(Stored records)

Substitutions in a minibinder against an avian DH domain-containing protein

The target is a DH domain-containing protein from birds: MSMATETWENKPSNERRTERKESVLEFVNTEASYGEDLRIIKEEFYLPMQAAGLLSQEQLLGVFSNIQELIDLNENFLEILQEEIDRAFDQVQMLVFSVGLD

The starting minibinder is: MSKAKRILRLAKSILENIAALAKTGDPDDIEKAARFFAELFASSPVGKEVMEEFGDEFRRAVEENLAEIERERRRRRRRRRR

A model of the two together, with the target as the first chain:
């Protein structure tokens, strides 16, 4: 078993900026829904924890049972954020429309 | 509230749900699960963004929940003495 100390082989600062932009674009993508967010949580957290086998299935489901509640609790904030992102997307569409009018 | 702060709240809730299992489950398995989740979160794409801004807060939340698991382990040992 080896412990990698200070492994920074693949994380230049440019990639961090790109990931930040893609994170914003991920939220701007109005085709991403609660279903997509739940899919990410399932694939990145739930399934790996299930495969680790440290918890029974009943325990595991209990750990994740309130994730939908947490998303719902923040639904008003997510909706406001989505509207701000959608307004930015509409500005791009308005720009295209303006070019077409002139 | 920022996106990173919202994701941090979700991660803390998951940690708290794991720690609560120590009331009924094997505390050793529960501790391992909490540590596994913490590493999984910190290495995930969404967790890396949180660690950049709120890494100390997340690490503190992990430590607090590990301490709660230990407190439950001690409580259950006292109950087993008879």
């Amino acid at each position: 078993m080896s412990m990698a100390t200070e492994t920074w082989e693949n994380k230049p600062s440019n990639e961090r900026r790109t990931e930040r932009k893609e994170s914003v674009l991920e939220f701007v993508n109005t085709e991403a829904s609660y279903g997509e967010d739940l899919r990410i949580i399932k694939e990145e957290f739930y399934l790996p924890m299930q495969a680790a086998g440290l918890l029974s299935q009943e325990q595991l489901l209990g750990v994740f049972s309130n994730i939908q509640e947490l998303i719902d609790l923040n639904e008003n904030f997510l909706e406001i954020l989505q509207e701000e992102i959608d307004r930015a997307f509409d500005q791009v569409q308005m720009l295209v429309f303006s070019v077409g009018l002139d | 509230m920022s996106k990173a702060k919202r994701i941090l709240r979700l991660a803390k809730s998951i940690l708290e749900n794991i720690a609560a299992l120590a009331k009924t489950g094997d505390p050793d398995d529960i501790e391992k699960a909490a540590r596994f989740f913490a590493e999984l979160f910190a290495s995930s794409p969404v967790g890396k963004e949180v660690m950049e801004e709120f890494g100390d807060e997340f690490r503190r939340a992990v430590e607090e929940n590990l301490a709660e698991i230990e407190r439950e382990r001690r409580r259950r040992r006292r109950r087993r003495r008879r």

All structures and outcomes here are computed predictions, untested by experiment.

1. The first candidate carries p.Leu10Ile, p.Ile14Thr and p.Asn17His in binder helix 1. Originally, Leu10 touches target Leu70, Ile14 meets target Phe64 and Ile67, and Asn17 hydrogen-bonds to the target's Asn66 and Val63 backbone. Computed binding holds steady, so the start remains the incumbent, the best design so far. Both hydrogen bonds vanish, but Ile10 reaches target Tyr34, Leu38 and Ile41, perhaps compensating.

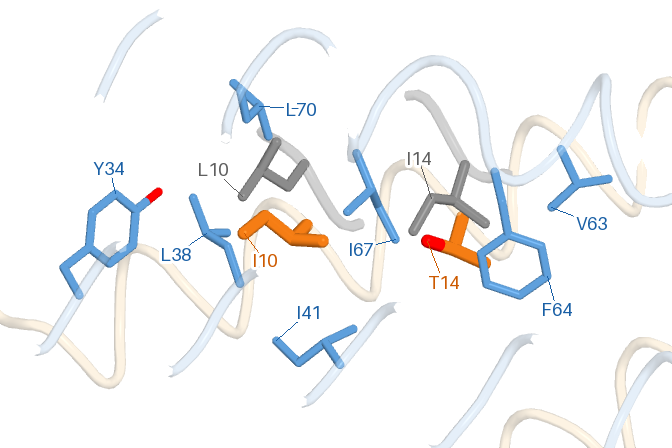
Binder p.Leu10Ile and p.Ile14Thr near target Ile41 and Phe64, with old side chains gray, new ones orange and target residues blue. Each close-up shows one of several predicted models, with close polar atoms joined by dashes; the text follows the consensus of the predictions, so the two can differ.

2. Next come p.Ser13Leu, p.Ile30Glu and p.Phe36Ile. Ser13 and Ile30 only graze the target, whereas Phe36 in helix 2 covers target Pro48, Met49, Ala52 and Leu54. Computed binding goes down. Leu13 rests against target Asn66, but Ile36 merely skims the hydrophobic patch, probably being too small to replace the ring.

TASK TO CARRY OUT -> Return each line of the entries that holds the string "domain".

TASK ANSWER ->
Substitutions in a minibinder against an avian DH domain-containing protein
The target is a DH domain-containing protein from birds: MSMATETWENKPSNERRTERKESVLEFVNTEASYGEDLRIIKEEFYLPMQAAGLLSQEQLLGVFSNIQELIDLNENFLEILQEEIDRAFDQVQMLVFSVGLD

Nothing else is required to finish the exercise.